FXStreet (Mumbai) – The USD/JPY sell-off extends towards the mid-Asian session, with the JPY bulls storming their way through the critical 118 barrier on the back of the ongoing rout in the Chinese equities.
USD/JPY eyes Aug lows
Currently, the USD/JPY pair trades -0.45% lower at 117.94, recovering from a sharp drop to fresh five-month lows struck at 117.38 last minutes. The slump in China’s stock markets on the back of Yuan mid-point depreciation once again has exacerbated the pain in the USD/JPY pair as risk-off persists at full steam in Asia.
So far this session, the Chinese stocks have fallen more than 7% and triggered circuit breaker, which means trading halted for rest of the day. The panic in the markets was sparked by yuan devaluation today and also around the chatter of PBOC intervention in a bid to stabilize the rising USD/CNH. The central bank sets the USD/CNY mid-point at 6.5646 versus yesterday’s fix of 6.5314 and close at 6.555.
Meanwhile, the major is expected to closely monitor the development around China, with markets having moved past the FOMC minutes. On the data front, the weekly jobless claims from the US will be eyed in a data-quiet US calendar for today.

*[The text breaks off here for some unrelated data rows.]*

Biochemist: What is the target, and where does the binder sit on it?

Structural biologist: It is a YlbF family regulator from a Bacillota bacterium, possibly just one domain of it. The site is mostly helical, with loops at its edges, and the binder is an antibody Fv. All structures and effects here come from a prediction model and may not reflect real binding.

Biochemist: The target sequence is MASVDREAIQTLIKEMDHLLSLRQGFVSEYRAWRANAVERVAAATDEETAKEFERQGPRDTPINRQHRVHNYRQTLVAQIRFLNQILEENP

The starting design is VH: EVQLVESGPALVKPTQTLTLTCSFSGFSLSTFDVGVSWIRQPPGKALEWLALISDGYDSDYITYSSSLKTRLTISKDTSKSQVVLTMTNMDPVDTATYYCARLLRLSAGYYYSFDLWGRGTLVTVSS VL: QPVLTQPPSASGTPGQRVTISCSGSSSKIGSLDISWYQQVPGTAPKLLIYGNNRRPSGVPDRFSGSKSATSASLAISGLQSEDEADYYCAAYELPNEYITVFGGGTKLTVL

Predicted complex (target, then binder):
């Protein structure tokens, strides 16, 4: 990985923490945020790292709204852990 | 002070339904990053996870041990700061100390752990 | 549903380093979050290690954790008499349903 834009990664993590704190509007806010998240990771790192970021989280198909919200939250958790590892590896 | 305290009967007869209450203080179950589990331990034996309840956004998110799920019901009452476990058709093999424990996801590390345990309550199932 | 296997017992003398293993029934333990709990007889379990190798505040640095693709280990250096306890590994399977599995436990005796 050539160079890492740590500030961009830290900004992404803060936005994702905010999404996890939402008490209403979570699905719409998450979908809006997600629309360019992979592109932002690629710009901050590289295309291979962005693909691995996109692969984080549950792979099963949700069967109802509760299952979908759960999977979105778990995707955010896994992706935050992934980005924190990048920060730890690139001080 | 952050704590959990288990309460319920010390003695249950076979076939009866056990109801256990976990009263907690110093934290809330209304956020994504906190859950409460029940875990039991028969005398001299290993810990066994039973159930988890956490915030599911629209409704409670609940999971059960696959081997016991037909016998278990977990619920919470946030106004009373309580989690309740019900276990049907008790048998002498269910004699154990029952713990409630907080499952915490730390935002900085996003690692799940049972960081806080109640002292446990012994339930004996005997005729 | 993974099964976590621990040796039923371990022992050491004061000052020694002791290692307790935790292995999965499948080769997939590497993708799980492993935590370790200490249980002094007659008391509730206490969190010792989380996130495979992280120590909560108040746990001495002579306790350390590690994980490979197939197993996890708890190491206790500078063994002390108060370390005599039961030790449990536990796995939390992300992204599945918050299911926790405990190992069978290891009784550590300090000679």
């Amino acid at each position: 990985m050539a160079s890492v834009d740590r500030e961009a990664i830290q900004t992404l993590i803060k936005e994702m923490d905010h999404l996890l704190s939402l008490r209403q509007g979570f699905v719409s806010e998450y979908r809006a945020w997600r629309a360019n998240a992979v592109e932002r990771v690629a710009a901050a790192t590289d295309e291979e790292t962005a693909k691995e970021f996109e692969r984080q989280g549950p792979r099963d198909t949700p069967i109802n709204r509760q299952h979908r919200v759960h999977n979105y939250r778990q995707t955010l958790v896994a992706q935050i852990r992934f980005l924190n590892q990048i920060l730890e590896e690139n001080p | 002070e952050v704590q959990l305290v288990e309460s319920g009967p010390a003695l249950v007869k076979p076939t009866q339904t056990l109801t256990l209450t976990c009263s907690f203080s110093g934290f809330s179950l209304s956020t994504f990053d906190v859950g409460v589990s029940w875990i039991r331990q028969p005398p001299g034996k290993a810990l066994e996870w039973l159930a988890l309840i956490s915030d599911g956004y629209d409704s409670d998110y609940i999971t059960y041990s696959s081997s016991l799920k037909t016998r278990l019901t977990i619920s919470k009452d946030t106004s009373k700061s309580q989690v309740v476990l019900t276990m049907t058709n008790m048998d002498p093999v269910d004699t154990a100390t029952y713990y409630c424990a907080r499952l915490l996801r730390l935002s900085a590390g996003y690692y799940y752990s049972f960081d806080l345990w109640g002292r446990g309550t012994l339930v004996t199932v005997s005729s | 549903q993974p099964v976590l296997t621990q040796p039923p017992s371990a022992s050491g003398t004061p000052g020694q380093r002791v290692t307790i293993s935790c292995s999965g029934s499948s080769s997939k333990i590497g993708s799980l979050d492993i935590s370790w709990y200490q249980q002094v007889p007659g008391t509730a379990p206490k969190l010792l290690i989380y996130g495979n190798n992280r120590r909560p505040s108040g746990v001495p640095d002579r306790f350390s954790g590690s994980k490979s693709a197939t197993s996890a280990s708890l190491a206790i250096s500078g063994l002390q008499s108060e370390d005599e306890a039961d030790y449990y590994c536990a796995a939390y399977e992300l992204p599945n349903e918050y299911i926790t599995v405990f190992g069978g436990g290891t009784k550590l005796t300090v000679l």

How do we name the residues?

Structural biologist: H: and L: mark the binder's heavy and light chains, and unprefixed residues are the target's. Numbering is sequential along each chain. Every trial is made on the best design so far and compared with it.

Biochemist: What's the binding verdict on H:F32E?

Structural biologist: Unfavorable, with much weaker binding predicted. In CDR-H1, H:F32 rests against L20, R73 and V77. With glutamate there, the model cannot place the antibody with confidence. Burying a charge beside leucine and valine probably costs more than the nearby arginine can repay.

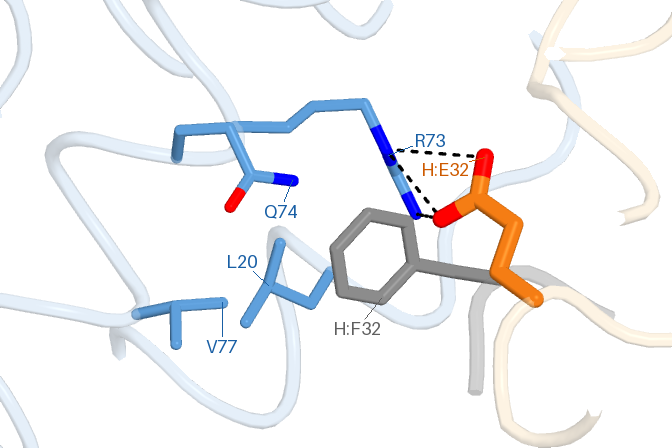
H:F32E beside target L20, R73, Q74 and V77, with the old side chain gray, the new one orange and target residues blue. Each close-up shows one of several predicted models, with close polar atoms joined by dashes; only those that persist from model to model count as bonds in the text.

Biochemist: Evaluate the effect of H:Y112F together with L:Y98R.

USD/JPY Technical levels to watch
In terms of technicals, the immediate resistance is located at 118.50 (confluence of hourly 5, 10, 20 MAs). A break above the last, the major could test 118.75 (daily high). While to the downside, the immediate support is located at 117.72/68 (daily S2 & low) below which 117.22 (daily S3/ Aug levels) would be tested.